Roberts Calls For Travel Restrictions From West Africa

Roberts Calls For Travel Restrictions From West Africa

Senator says he lacks confidence in Obama administration; public health officials say restrictions could do more harm than good.

U.S. Sen. Pat Roberts thinks that the country needs to immediately shut down flights into the U.S. from west African countries where the Ebola crisis is raging out of control.

"I have no confidence in how the Obama Administration is managing the Ebola crisis, and neither do the people of Kansas," Roberts said. "We are facing a potential national health emergency that could overwhelm our health care system, threaten the economy, and place national security at risk if not handled properly."

Experts have said stopping the spread of Ebola is the only way to control the outbreak, and are calling for more help from around the world in containing the crisis in western Africa.

Public health officials have said that travel restrictions could actually make the chances of disease spread worse because it would drive people desperate to leave infested areas underground and make it more difficult to track their travel path.

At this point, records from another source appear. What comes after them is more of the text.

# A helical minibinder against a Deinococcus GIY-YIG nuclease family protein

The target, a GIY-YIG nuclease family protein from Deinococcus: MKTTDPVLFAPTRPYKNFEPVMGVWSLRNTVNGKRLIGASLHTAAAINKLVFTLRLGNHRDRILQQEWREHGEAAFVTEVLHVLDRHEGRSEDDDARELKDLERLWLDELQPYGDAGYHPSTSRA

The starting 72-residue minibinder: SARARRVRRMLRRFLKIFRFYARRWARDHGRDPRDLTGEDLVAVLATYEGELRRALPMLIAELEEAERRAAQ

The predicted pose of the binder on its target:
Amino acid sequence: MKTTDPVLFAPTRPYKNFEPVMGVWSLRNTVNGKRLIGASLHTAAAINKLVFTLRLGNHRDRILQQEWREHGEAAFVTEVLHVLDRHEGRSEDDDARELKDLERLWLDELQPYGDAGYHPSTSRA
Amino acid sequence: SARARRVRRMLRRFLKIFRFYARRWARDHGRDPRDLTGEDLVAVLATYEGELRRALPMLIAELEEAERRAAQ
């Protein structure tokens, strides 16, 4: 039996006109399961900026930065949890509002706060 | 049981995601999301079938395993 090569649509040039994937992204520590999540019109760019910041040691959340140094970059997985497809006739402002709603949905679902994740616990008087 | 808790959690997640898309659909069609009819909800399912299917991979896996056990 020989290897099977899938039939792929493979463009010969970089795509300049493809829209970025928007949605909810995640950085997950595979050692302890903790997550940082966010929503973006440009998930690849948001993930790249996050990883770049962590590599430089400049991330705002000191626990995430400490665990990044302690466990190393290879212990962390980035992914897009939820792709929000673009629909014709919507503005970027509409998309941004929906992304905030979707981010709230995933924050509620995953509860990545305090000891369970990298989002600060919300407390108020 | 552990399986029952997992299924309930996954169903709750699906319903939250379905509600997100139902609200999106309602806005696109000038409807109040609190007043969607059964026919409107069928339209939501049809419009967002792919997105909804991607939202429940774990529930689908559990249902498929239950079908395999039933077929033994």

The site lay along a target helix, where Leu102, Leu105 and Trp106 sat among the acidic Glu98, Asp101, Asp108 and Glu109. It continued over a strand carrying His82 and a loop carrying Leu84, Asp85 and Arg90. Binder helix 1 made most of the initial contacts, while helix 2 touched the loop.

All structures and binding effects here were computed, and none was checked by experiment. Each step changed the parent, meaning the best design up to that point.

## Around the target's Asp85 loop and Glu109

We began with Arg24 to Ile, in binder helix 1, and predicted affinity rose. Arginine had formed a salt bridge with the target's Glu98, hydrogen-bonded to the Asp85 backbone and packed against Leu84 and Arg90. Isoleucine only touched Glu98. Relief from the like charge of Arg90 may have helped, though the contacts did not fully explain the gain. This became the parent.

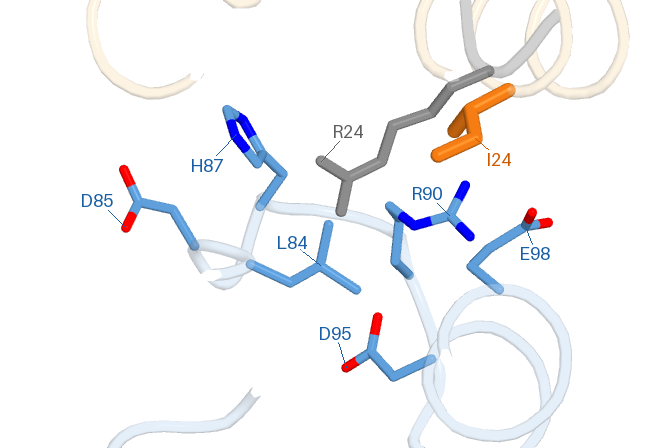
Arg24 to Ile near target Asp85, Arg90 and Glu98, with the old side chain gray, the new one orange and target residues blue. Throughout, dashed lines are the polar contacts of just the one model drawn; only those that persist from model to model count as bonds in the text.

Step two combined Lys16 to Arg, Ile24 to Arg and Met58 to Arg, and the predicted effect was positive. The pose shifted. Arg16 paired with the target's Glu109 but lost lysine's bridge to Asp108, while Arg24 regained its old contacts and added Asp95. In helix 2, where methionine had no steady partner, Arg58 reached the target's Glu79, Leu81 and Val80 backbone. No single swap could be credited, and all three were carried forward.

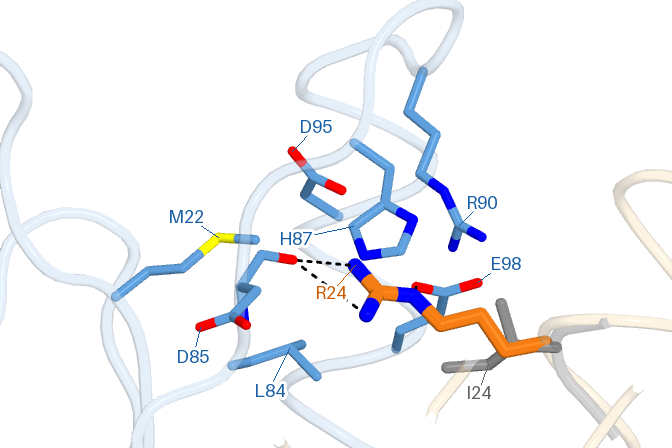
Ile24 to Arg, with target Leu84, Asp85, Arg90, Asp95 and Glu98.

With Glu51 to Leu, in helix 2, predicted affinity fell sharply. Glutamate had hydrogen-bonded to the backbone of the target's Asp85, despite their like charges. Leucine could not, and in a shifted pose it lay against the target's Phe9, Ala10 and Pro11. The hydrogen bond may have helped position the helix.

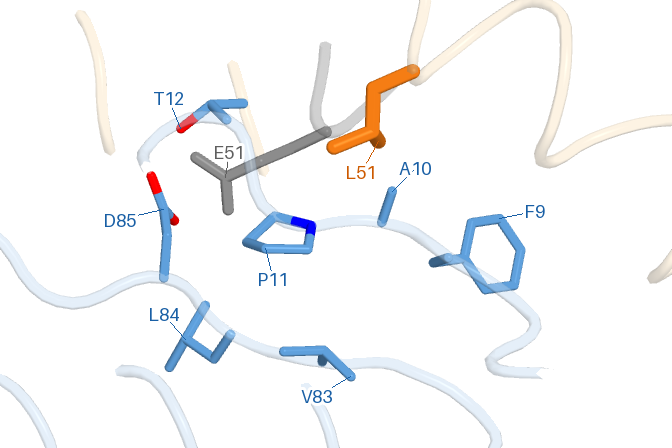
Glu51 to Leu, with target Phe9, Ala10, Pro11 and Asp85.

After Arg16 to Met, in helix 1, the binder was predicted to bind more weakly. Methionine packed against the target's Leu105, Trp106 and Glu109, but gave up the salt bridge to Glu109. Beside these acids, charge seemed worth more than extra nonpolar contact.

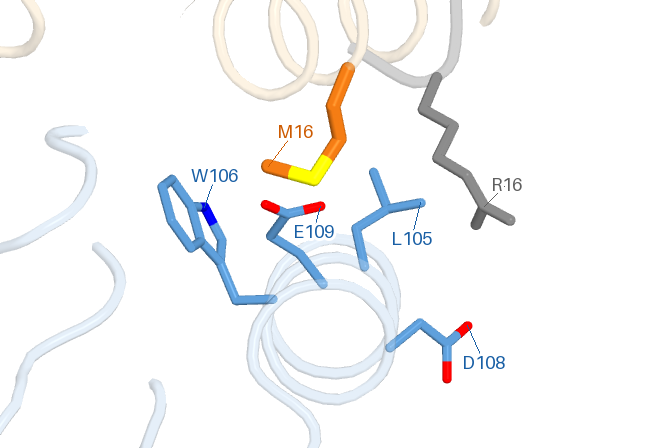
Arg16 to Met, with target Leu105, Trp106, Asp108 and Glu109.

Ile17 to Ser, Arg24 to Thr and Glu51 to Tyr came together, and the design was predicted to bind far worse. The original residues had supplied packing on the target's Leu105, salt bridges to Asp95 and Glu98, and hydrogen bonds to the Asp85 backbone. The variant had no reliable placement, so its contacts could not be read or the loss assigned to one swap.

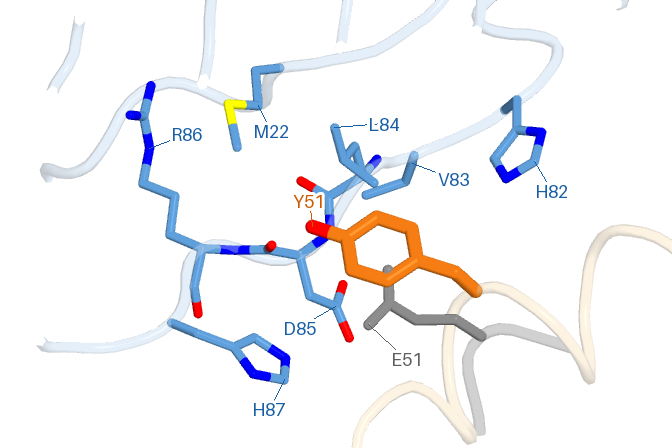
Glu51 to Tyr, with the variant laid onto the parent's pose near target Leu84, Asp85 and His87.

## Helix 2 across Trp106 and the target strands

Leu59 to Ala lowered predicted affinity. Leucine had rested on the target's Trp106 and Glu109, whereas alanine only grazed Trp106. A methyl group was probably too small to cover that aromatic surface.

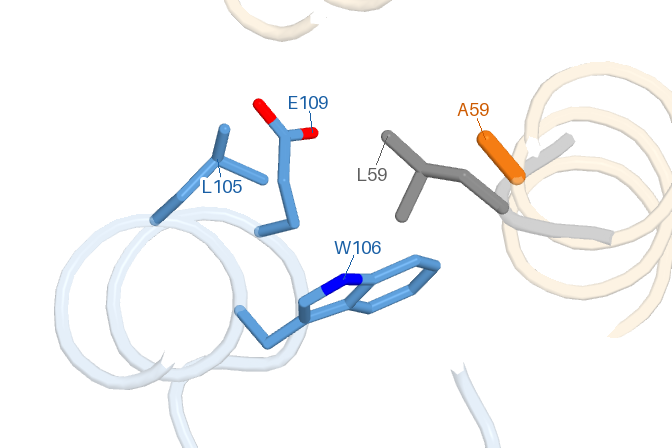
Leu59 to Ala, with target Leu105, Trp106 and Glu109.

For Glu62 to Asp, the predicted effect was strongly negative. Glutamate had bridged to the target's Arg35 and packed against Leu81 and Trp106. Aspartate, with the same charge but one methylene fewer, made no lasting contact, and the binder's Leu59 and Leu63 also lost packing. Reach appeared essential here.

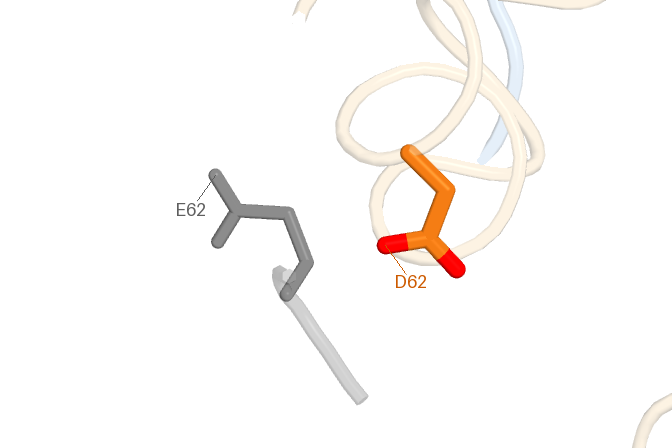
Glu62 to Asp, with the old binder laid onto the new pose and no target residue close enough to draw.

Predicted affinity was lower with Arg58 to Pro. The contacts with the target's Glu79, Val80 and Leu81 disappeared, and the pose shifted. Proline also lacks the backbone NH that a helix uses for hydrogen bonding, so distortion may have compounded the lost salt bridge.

Stopping the spread of Ebola is the only way to control the outbreak, experts have said, and they are calling for more help from around the world in containing the crisis in western Africa. Ultimately, all officials agree, the best way to stop the potential pandemic is to get it under control in the area where it started.

Robert is advocating that all individuals attempting to enter the United States who have traveled to the affected area within the last 30 days must quarantine outside the country.

Sen. Roberts said there are now more than 8,000 cases of Ebola spreading through West Africa and more than 4,000 deaths. He said the effort to contain the virus needs to remain in Africa and not on the borders of the U.S. or in American airports.

Roberts says he believes the country needs to shut down air traffic between any Ebola-infected regions and the U.S. even if that means that U.S. aid workers or humanitarian volunteers can't come home.